In this article, we highlight the differences between the two avenues a business owner can explore.

What are the advantages of a business cash advance?

There are many aspects of this product that are unique compared to that of a traditional unsecured business loan. The first being that a cash advance works with your cash flow. What does this mean? It means that you could raise up to 150% of your monthly card sale revenue as the borrowed sum.

You repay on the borrowed amount as and when you make sales on your card machine otherwise known as a merchant terminal or PDQ machine. Let’s say for example your business turns over £5000 per month on card sales. The funder could offer an advance of £5000 plus the payback amount of £1250.

You would start to pay off the £6250 as and when you make sales. You will also agree on a comfortable percentage of each card sale to start the repayment process. This could be typically 10% – 15% of sales. For example, you make a sale of £80 on your card terminal, £8 is paid off your advance and the balance of £72 is paid into your account.

There are no extra, hidden fees or early or late repayment penalties with this type of funding – just one upfront agreed on repayable amount and a percentage of future sales to repay the loan.
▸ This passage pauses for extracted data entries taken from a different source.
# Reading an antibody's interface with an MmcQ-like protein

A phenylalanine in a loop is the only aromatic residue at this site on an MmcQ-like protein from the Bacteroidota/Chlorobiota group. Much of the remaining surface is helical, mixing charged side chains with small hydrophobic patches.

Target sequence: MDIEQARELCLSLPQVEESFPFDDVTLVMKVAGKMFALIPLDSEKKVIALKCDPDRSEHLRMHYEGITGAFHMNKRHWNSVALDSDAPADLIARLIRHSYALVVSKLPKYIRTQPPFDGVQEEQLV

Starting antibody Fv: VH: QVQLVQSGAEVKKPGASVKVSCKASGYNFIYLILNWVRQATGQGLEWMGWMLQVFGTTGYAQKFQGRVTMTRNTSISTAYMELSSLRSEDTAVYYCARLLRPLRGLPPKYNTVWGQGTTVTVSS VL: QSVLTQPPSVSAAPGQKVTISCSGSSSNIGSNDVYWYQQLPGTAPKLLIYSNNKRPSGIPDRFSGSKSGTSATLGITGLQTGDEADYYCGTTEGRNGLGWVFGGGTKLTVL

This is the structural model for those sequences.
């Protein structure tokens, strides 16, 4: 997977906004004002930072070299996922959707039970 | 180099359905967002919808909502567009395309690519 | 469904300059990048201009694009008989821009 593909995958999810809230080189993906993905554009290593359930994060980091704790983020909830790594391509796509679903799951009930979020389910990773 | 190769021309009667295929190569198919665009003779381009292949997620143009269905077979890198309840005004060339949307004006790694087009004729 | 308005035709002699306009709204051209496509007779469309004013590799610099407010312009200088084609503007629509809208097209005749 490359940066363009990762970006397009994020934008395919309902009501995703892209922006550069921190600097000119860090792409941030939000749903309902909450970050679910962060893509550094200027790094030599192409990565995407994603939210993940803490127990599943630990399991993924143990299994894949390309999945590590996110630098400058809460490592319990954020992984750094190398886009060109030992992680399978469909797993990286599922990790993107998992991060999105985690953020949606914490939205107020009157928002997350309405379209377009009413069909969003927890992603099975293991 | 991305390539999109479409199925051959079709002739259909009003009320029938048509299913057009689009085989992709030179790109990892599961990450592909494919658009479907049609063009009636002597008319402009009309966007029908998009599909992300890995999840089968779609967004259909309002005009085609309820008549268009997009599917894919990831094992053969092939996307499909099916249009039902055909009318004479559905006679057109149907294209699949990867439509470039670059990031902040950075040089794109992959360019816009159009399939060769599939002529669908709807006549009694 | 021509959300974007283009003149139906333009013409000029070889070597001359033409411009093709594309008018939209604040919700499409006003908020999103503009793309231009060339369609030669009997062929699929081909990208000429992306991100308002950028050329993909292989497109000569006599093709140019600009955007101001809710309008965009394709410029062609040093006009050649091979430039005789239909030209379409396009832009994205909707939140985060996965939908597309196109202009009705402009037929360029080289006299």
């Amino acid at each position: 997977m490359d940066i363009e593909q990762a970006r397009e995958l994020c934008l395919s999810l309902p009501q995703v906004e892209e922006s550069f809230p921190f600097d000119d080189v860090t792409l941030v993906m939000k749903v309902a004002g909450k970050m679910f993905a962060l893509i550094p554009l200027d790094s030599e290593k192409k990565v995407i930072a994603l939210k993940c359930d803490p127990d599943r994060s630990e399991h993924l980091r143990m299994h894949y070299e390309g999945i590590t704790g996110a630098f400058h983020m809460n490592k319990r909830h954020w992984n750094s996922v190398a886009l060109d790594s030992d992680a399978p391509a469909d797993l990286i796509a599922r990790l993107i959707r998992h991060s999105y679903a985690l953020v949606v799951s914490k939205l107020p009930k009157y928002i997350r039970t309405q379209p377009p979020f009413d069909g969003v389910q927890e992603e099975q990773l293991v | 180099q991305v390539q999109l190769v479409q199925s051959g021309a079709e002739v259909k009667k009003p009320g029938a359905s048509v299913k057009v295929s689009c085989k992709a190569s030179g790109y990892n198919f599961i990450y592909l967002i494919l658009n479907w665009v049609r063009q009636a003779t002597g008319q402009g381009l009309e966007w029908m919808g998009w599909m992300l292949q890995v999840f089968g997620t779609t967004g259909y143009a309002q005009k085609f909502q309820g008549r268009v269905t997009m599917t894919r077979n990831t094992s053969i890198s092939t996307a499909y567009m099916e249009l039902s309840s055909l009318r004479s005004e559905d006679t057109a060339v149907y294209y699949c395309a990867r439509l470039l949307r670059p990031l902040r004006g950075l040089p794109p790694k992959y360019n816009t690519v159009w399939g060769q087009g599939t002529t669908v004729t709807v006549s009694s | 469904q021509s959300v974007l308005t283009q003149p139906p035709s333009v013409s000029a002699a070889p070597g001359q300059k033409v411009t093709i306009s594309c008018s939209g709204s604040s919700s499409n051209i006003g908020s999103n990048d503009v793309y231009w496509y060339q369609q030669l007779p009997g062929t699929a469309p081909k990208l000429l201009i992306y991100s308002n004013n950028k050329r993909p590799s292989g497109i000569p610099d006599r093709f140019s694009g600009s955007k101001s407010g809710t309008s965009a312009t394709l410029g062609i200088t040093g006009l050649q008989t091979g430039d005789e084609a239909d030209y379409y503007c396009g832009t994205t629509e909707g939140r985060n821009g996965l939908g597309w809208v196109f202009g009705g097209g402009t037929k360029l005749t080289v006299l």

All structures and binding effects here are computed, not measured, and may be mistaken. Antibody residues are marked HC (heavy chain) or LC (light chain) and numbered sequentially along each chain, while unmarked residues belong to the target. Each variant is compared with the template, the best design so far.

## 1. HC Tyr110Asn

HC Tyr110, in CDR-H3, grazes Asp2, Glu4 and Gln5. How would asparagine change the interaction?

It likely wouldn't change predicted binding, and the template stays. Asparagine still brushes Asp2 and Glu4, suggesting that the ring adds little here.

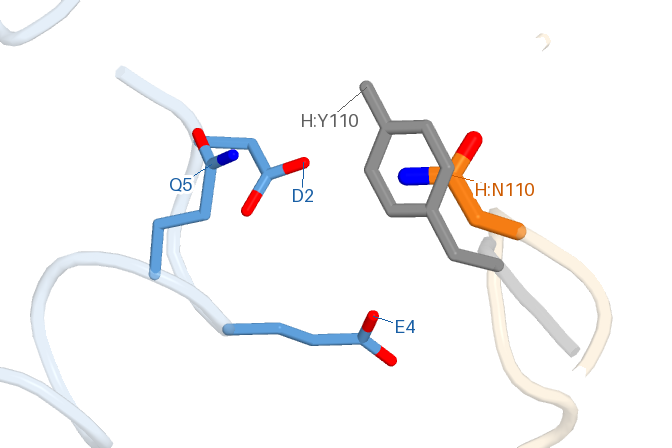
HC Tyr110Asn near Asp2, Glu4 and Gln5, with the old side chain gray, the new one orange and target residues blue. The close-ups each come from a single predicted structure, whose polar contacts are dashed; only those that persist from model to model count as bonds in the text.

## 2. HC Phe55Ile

This means when your business is low on sales then you pay back in line with those sales – in other words, less. And of course, if you have a bumper month you’d be paying off the advance quicker. The application doesn’t take into account your business or personal credit profile. In fact, it offers businesses with poor credit history a great opportunity to find the funding they need to grow.

A traditional business loan requires your business to pay off a loan based on a set amount each month. It also works on a standard APR calculation. There are in many cases fees, charges and penalties for not meeting those payments so it’s best to check with the bank that you won’t encounter any nasty surprises. A business bank loan is usually a secured loan which means they require an asset such as your home or commercial premises as security against the borrowing. A business cash advance doesn’t require any security and is classed as an unsecured business finance.

The best idea is to compare the differences and benefits of one over the other. Eligibility and application timings are undoubtedly quicker and easier with a business cash advance too. There is no need for a business plan and long application processes and meetings. It’s a simple straightforward application that once accepted is quick to fund usually in just a day or two. This again is significantly different to the timescales associated with a bank loan.

A cash advance is also backed by the UK government too. They have invested millions via The British Business Bank Investment arm. It would suggest to many small business owners and SME’s that alternative business funding isn’t an ‘alternative’ anymore – in fact, it is becoming more and more mainstream each month.